### Work item
Repeat the lines from the line with "Researcher: What does" to the line with "Modeller: It is" in the listing below, keeping both end lines and adding nothing.
※ ※ ※
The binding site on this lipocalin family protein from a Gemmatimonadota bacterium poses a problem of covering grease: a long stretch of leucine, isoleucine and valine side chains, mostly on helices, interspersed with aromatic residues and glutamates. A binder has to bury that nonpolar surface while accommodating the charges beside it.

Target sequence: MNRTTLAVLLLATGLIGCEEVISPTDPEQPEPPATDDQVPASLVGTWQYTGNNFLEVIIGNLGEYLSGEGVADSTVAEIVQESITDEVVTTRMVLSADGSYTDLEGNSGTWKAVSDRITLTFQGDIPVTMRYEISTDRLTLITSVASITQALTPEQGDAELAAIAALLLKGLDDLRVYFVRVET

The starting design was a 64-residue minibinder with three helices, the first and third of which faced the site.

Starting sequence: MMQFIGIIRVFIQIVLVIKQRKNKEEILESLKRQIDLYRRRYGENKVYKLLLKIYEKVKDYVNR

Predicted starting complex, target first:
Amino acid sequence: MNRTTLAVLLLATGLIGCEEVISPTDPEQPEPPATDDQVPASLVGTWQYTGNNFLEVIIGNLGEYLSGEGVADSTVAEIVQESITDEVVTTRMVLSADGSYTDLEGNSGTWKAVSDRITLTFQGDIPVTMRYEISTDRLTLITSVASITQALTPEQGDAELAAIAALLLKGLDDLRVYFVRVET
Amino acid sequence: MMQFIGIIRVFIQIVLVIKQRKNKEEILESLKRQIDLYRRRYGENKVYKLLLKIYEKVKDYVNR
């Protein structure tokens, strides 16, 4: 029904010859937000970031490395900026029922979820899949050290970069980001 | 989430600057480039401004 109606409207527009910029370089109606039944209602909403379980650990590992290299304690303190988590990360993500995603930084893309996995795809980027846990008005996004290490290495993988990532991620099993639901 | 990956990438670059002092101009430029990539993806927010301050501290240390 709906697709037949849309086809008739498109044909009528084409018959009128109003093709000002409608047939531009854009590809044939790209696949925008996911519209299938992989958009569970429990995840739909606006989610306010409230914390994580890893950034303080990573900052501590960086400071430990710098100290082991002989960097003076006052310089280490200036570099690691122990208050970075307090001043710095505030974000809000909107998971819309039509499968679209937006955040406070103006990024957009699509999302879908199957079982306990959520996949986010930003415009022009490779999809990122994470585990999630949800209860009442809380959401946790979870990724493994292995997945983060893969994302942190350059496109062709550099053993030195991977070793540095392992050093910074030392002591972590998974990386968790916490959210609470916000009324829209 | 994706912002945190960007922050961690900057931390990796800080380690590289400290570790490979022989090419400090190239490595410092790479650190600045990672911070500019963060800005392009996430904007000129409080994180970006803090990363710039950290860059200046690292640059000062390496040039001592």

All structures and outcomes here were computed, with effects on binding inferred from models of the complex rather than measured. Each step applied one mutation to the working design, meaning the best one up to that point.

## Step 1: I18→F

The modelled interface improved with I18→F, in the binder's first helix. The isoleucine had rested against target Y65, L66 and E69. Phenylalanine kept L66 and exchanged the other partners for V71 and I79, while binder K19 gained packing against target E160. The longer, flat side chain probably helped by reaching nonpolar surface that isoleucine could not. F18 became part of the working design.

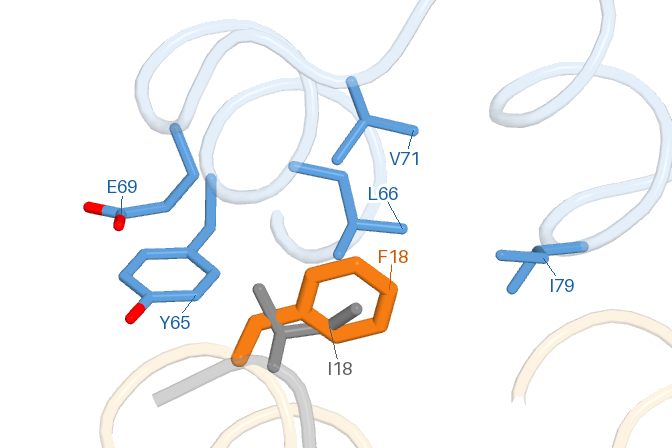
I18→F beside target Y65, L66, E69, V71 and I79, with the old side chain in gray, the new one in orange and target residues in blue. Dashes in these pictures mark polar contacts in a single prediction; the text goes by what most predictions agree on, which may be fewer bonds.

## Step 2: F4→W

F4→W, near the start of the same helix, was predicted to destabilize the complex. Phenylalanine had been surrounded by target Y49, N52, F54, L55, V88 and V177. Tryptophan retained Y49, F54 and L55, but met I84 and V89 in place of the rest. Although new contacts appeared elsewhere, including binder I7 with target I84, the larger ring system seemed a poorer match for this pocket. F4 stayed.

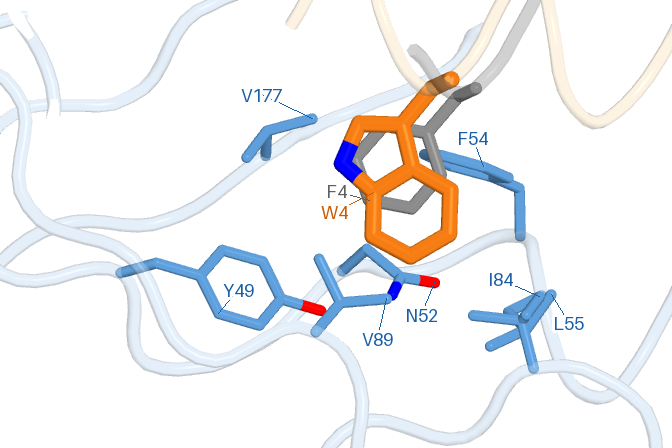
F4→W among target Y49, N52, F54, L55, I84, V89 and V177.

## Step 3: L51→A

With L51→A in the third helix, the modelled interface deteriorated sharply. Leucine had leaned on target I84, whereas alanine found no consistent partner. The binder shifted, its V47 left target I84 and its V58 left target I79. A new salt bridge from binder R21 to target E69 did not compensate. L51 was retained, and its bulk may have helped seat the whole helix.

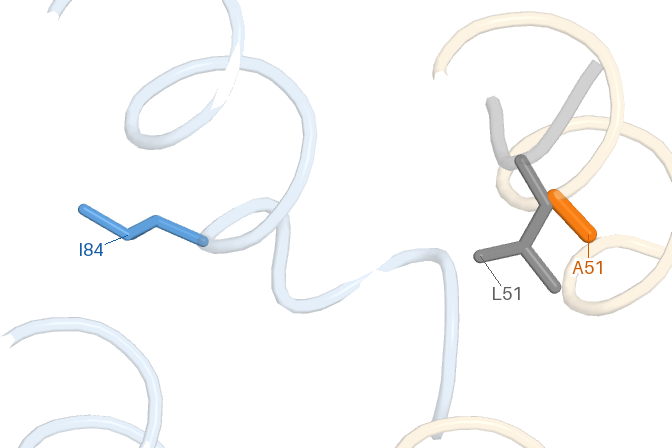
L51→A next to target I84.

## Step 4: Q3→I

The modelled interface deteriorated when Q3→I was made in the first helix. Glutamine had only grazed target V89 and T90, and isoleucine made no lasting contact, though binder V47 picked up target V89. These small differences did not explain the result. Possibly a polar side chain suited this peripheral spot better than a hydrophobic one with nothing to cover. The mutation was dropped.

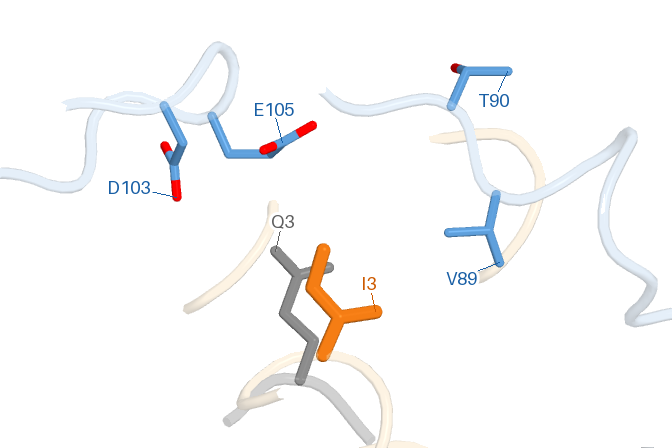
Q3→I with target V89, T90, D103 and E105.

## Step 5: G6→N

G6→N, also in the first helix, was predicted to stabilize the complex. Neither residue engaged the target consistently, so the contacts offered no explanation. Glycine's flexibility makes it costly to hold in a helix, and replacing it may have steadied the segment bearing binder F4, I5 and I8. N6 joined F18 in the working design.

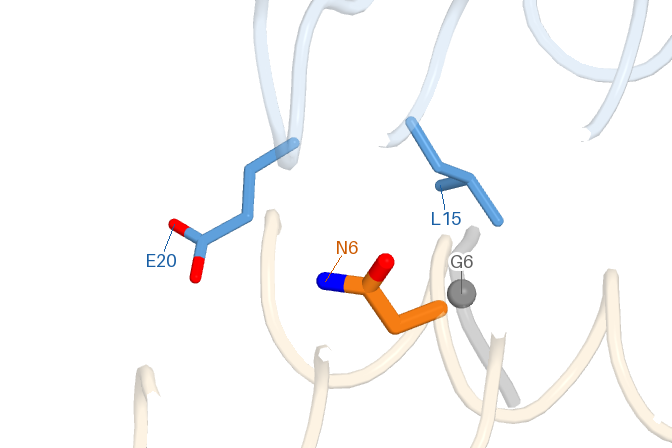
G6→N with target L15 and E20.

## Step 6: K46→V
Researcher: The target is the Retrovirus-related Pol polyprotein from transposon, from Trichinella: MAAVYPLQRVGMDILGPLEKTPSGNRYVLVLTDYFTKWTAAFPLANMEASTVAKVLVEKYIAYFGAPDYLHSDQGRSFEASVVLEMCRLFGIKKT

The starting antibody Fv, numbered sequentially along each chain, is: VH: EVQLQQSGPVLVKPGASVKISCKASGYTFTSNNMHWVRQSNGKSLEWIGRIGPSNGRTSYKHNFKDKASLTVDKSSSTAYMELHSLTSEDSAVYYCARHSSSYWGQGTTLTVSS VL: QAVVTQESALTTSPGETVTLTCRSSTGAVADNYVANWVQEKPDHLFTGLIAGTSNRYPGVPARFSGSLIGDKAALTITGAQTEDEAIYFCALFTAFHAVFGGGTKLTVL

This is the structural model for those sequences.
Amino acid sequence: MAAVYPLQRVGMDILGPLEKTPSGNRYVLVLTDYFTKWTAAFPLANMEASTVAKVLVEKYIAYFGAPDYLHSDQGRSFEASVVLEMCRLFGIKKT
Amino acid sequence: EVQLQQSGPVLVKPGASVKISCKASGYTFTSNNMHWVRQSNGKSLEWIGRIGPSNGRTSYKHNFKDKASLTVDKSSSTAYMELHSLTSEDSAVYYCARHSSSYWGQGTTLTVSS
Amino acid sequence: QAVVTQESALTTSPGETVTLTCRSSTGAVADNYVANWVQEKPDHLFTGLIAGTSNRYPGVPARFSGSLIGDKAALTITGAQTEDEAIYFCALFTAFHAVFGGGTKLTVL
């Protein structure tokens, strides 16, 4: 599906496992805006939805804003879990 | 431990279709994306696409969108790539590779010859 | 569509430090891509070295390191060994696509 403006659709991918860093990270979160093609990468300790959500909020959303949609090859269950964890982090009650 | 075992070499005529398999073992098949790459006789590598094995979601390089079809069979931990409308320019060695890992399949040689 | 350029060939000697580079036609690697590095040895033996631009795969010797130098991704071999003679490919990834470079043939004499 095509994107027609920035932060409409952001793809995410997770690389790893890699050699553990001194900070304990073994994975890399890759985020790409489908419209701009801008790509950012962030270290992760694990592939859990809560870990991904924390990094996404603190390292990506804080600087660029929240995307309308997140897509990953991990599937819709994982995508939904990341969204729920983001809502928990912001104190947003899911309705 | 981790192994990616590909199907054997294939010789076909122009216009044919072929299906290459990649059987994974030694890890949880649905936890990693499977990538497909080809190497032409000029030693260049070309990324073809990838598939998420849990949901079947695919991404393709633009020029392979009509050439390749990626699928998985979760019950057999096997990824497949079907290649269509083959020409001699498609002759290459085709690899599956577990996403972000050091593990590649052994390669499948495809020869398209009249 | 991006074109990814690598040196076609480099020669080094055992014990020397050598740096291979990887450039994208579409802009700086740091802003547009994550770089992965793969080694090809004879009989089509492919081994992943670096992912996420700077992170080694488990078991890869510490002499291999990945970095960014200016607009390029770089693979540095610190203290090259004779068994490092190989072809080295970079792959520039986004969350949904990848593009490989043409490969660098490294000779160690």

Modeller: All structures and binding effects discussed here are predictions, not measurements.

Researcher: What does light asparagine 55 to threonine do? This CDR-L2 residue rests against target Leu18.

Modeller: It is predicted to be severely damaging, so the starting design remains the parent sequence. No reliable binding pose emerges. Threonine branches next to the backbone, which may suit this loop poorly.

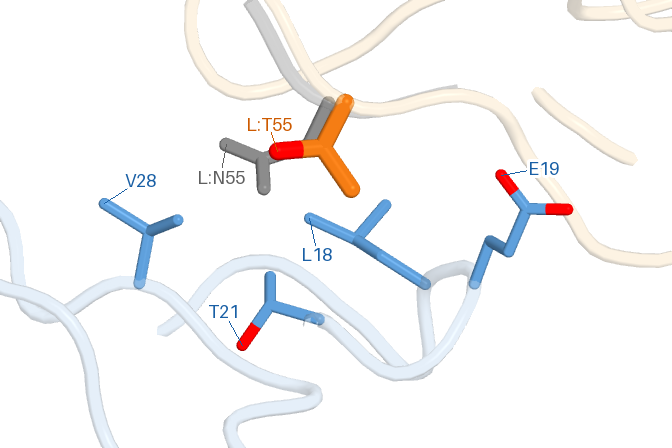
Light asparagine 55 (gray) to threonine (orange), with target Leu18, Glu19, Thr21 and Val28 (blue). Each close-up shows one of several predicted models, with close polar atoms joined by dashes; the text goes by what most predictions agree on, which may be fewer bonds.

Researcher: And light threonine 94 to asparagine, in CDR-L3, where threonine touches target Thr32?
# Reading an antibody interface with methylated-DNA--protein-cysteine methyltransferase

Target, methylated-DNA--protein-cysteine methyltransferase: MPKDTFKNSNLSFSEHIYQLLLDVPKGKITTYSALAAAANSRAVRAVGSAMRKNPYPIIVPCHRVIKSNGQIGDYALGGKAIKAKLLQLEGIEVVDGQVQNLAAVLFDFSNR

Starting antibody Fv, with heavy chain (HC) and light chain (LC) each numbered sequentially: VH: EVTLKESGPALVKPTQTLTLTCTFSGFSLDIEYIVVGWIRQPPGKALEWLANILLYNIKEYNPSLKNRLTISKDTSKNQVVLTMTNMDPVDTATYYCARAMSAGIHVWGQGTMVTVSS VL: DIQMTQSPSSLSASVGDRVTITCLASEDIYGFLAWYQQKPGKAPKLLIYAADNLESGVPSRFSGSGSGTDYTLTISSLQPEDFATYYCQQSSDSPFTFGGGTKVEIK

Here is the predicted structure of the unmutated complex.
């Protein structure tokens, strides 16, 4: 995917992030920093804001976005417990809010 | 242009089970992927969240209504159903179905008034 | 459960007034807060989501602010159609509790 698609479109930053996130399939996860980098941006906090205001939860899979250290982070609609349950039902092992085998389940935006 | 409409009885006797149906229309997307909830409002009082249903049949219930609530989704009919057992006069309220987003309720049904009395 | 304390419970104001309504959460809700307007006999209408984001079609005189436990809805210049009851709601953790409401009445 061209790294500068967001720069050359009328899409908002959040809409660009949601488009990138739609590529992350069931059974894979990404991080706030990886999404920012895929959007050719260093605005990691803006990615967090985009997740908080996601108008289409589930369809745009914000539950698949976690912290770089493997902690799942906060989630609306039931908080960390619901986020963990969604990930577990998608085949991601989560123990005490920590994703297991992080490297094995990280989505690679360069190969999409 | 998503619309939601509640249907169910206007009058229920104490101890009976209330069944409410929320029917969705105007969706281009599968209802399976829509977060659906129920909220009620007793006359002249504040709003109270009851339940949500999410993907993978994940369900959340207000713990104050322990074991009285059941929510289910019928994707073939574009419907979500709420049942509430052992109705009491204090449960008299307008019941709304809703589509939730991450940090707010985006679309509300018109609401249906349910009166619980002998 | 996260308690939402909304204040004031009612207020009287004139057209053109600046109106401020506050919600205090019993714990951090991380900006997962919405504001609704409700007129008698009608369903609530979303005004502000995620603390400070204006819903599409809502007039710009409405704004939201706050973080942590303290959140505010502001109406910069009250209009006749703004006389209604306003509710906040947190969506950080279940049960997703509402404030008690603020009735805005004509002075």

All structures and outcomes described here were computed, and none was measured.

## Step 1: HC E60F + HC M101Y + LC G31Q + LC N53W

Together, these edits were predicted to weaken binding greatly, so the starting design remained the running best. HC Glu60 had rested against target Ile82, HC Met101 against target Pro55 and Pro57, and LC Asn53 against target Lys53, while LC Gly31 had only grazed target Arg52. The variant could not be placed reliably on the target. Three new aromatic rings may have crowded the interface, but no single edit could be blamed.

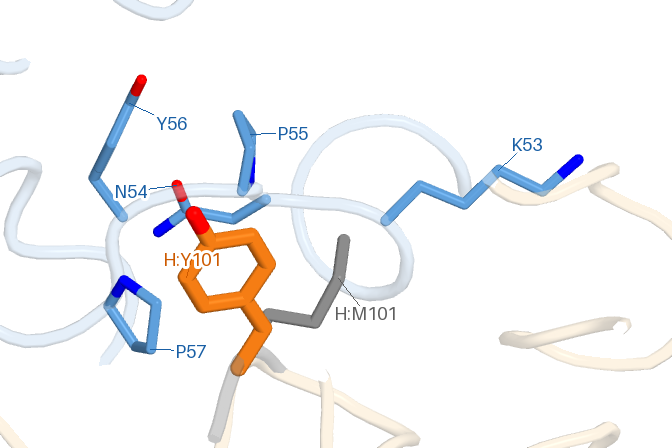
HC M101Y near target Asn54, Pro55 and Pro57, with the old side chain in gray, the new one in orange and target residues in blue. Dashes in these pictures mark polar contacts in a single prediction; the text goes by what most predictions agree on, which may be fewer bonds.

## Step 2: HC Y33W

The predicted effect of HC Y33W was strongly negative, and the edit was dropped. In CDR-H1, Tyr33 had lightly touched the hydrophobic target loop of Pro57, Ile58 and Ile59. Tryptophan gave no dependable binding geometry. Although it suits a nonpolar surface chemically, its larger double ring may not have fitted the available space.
※ ※ ※
### Your solution
Researcher: What does light asparagine 55 to threonine do? This CDR-L2 residue rests against target Leu18.

Modeller: It is predicted to be severely damaging, so the starting design remains the parent sequence. No reliable binding pose emerges. Threonine branches next to the backbone, which may suit this loop poorly.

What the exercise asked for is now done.